The whole point of returning samples to Earth, rather than analyzing them on the spot with remote-control landed instruments, is that the chemical, physical and microscopic analyses that can be conducted on samples from other worlds using Earth-based instruments are so stupendously superior to those that can be done by remote-control instruments on spacecraft that there is simply no comparison.

To quote J.A. Wood and William Boynton: "Most of what we know about terrestrial and extraterrestrial rocky materials has come from imaging at the microscopic level, and in recent years from the use of microbeam instruments to reveal microchemical structures and isotopic patterns in these materials.

"The machinery required to prepare materials for these studies and perform the analyses is complex and massive; it does not lend itself to miniaturization for spacecraft payloads... Microbeam analysis techniques have advanced to the point where a very large amount can be learned -- in terrestrial laboratories -- from a single 10-micron mineral grain."

And such huge ground-based analysis instruments can also detect and distinguish elements, isotopes, and different minerals in extremely tiny trace amounts that no small spacecraft instrument weighing only a few kilograms could possibly sense. Also, once samples are back on Earth, an endless series of new analytical techniques can be used on them using new instruments -- many of which may not even have been invented at the time the samples were first collected.

Many of the super-detailed microscopic-scale studies of Mars meteorite ALH84001 which are being used in the current debate as to whether it shows traces of fossil life could not have been done at all when the meteorite was first collected in 1984. It's a safe bet that in coming years more and more powerful new techniques will be applied to this meteorite alone, and additional experiments will be designed to test as-yet undeveloped hypotheses about it.

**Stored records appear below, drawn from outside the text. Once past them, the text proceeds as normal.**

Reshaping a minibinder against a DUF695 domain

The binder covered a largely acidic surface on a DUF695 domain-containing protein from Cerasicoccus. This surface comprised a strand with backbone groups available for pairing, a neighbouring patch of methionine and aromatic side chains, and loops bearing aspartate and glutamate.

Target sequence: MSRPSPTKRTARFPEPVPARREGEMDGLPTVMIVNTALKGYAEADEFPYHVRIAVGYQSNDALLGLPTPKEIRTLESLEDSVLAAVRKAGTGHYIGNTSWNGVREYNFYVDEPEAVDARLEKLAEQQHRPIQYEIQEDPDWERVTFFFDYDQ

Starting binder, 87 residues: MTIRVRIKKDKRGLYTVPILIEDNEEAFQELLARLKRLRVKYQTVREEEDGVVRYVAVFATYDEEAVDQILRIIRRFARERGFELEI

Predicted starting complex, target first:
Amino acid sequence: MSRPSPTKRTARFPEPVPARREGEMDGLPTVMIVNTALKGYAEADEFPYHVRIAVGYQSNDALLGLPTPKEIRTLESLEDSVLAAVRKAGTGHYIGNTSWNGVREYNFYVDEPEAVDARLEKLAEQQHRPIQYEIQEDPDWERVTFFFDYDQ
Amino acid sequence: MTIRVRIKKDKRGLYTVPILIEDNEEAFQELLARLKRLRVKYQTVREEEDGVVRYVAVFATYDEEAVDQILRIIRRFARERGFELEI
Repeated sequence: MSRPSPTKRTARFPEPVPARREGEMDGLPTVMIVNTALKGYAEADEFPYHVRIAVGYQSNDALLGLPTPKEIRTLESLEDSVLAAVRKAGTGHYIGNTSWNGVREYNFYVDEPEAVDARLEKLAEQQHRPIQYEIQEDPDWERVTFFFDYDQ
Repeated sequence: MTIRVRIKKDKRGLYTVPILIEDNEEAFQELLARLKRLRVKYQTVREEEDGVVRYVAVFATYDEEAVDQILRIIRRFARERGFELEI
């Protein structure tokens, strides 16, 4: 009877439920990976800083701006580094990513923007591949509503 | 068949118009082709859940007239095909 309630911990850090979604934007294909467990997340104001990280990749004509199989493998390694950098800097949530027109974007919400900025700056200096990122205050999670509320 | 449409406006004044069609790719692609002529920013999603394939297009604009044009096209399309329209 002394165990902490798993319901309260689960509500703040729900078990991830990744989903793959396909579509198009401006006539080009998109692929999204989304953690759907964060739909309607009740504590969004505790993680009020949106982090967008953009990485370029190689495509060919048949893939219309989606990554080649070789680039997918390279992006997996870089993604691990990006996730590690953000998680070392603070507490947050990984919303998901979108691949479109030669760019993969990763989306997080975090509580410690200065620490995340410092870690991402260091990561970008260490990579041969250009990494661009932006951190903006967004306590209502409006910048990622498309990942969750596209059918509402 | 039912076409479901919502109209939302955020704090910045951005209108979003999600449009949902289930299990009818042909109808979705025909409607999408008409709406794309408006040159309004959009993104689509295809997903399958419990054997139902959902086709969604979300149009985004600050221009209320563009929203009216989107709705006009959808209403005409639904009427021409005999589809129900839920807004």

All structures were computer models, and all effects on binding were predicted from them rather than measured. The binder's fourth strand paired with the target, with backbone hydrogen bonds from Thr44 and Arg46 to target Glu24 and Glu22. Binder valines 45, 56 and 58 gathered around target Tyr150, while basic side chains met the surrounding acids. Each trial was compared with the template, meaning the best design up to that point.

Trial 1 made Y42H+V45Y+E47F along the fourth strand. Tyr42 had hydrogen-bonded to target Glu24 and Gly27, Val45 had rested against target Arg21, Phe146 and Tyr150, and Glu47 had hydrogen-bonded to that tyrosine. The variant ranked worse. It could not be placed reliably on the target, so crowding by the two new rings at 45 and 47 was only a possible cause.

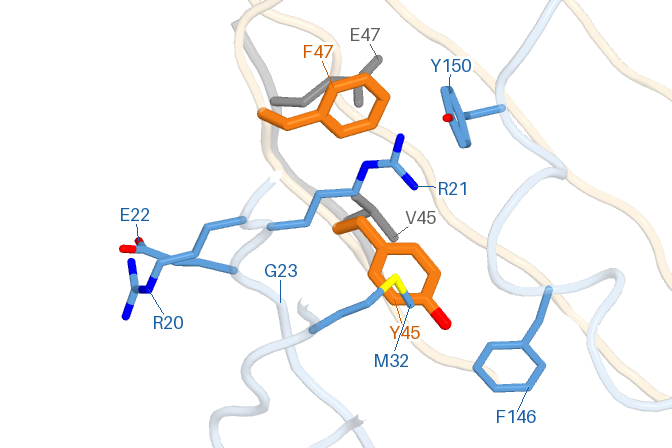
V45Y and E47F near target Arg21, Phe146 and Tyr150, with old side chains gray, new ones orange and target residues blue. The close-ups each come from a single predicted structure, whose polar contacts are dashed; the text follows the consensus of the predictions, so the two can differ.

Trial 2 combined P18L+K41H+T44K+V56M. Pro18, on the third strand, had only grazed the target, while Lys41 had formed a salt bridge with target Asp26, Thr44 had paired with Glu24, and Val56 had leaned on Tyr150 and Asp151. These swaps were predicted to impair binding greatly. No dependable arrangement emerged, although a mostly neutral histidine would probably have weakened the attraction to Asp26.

Such super-sensitive, super-detailed and super-flexible chemical and physical analytical techniques aren't just important in looking for faint traces of fossil life; they're invaluable in understanding the geological and chemical history of any rock or soil sample -- which means they're crucial in correctly understanding the geological and climate conditions to which the samples have been exposed throughout their history.

To quote the MEPAG subgroup: "Detailed and precise understanding of crustal evolution with time, determining unambiguously the existence and nature of minute amounts of prebiotic or even biotic compounds, determining the timing and nature of any wholesale planetary differentiation, understanding the nature and formation of any regolith, determining the nature and abundance of volatiles, and deciphering the evolution of any atmosphere, are only possible through the laboratory analysis of samples."